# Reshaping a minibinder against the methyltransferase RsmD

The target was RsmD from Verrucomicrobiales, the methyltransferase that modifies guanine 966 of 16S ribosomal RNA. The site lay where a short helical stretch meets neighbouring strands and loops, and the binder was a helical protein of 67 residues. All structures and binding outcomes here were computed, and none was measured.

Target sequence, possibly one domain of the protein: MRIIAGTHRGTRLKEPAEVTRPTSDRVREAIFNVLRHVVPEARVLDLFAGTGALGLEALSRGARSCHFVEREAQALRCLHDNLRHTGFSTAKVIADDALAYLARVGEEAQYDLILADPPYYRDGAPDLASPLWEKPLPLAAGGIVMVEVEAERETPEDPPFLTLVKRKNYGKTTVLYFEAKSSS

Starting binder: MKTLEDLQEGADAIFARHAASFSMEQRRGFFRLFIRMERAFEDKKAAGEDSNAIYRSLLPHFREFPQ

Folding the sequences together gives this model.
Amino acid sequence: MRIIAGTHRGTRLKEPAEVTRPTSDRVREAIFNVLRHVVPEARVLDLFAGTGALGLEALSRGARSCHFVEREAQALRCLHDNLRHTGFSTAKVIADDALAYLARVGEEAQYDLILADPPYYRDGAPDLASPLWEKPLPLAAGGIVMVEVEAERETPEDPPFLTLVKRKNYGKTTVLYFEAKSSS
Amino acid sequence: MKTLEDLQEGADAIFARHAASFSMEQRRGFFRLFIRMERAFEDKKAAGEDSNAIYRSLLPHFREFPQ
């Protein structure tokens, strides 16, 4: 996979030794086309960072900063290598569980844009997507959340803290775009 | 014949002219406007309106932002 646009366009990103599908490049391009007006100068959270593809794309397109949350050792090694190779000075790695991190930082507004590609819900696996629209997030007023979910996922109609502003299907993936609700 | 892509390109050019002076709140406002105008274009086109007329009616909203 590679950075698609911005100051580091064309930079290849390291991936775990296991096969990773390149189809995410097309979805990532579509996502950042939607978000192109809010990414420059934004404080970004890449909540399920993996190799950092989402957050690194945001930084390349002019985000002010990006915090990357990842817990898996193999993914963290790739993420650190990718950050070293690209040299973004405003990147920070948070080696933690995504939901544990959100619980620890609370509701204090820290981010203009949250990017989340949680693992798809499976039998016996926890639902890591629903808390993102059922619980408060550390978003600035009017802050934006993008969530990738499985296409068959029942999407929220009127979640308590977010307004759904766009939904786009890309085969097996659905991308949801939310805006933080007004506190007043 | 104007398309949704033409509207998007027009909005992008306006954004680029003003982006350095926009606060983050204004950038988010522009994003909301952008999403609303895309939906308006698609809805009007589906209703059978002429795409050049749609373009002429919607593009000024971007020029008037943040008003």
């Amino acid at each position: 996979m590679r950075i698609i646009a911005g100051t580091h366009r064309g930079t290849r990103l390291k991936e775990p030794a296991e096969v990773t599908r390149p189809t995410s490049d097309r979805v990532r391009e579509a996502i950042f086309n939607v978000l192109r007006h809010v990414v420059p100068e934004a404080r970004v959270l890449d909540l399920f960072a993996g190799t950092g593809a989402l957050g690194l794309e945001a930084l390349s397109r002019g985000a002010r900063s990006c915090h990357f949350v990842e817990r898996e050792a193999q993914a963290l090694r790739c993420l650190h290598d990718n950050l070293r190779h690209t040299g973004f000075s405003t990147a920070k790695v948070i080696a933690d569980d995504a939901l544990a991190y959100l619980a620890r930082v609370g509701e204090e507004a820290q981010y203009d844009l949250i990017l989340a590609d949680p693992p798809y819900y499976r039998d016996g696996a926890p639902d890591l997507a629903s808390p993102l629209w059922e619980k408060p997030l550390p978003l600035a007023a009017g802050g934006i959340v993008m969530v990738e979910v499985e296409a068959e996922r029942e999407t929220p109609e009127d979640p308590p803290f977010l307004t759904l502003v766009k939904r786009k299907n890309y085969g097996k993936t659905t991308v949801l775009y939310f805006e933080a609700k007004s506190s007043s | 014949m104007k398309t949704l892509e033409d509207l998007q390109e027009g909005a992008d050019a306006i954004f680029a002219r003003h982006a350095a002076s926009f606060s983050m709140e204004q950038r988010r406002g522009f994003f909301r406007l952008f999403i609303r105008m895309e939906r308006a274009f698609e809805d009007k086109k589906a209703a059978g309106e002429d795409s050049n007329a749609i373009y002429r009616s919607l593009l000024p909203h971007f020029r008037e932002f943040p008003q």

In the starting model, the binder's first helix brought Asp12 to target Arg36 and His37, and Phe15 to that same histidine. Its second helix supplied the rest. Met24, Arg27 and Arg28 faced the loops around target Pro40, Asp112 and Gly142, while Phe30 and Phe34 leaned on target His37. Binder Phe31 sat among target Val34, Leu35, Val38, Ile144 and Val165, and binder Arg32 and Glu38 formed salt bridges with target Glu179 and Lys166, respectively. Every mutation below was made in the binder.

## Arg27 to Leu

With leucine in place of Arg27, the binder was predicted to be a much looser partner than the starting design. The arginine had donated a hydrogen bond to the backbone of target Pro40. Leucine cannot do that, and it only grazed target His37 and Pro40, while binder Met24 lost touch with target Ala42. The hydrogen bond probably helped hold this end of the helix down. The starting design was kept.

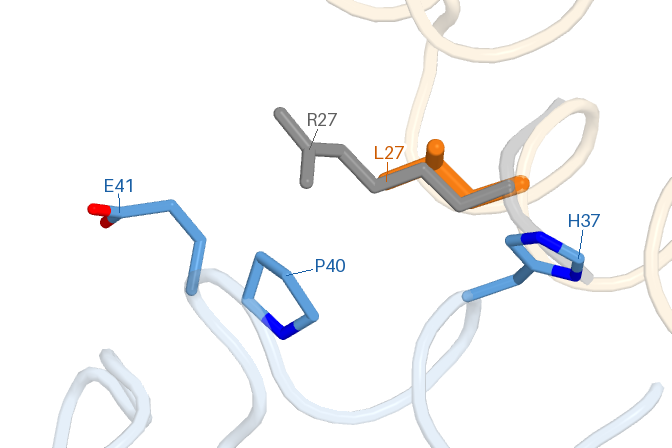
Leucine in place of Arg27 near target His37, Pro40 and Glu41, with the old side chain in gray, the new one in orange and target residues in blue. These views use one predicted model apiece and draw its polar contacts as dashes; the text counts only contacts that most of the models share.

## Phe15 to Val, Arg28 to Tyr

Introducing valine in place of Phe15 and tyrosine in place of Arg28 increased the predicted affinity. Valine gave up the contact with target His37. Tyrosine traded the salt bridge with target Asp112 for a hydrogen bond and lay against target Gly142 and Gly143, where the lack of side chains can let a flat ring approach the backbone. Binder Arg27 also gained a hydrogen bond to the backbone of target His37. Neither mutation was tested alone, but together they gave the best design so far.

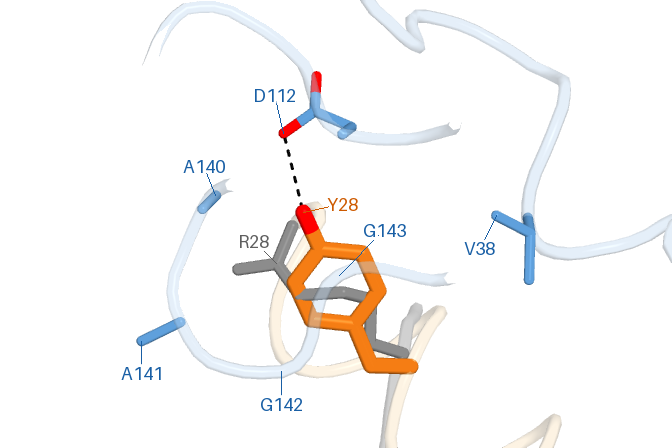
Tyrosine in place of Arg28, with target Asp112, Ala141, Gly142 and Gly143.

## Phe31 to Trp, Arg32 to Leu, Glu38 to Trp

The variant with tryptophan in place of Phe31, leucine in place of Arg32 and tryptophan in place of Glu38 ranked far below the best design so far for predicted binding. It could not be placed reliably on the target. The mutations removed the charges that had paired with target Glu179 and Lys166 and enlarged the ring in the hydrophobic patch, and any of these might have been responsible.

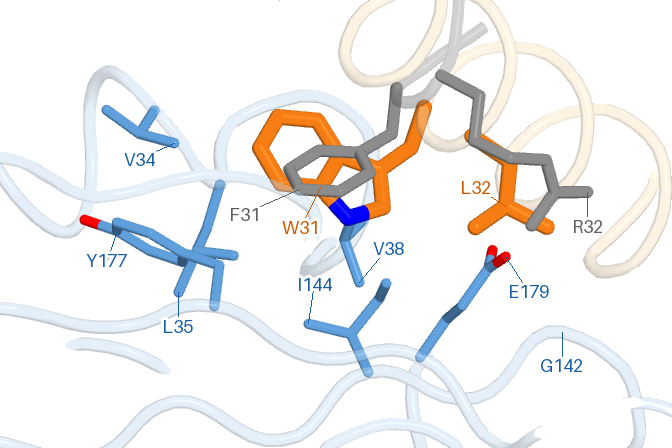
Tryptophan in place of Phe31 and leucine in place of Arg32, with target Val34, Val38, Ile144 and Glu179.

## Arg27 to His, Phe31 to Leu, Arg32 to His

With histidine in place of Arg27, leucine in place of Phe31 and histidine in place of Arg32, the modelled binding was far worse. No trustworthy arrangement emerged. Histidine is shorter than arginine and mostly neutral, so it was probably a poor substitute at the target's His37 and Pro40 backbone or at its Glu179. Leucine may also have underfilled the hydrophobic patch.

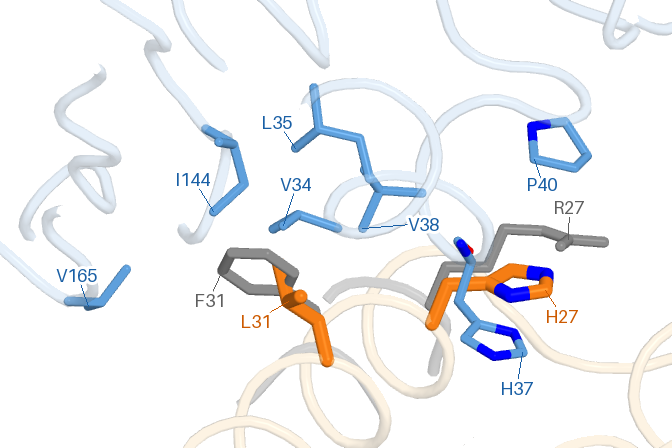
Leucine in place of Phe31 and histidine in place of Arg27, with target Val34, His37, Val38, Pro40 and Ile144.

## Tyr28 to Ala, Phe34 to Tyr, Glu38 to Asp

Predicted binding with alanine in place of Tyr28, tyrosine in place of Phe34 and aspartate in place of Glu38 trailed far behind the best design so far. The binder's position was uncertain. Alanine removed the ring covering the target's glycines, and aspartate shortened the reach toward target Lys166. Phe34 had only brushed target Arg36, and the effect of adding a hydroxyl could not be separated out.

● ● ●

Your objective:
In the data above, the stretch from the line with "Introducing valine in" through the line with "## Tyr28 to Ala, Phe34 to Tyr, Glu38 to Asp" is to be returned exactly, minus any pictures.

Your response:
Introducing valine in place of Phe15 and tyrosine in place of Arg28 increased the predicted affinity. Valine gave up the contact with target His37. Tyrosine traded the salt bridge with target Asp112 for a hydrogen bond and lay against target Gly142 and Gly143, where the lack of side chains can let a flat ring approach the backbone. Binder Arg27 also gained a hydrogen bond to the backbone of target His37. Neither mutation was tested alone, but together they gave the best design so far.

Tyrosine in place of Arg28, with target Asp112, Ala141, Gly142 and Gly143.

## Phe31 to Trp, Arg32 to Leu, Glu38 to Trp

The variant with tryptophan in place of Phe31, leucine in place of Arg32 and tryptophan in place of Glu38 ranked far below the best design so far for predicted binding. It could not be placed reliably on the target. The mutations removed the charges that had paired with target Glu179 and Lys166 and enlarged the ring in the hydrophobic patch, and any of these might have been responsible.

Tryptophan in place of Phe31 and leucine in place of Arg32, with target Val34, Val38, Ile144 and Glu179.

## Arg27 to His, Phe31 to Leu, Arg32 to His

With histidine in place of Arg27, leucine in place of Phe31 and histidine in place of Arg32, the modelled binding was far worse. No trustworthy arrangement emerged. Histidine is shorter than arginine and mostly neutral, so it was probably a poor substitute at the target's His37 and Pro40 backbone or at its Glu179. Leucine may also have underfilled the hydrophobic patch.

Leucine in place of Phe31 and histidine in place of Arg27, with target Val34, His37, Val38, Pro40 and Ile144.

## Tyr28 to Ala, Phe34 to Tyr, Glu38 to Asp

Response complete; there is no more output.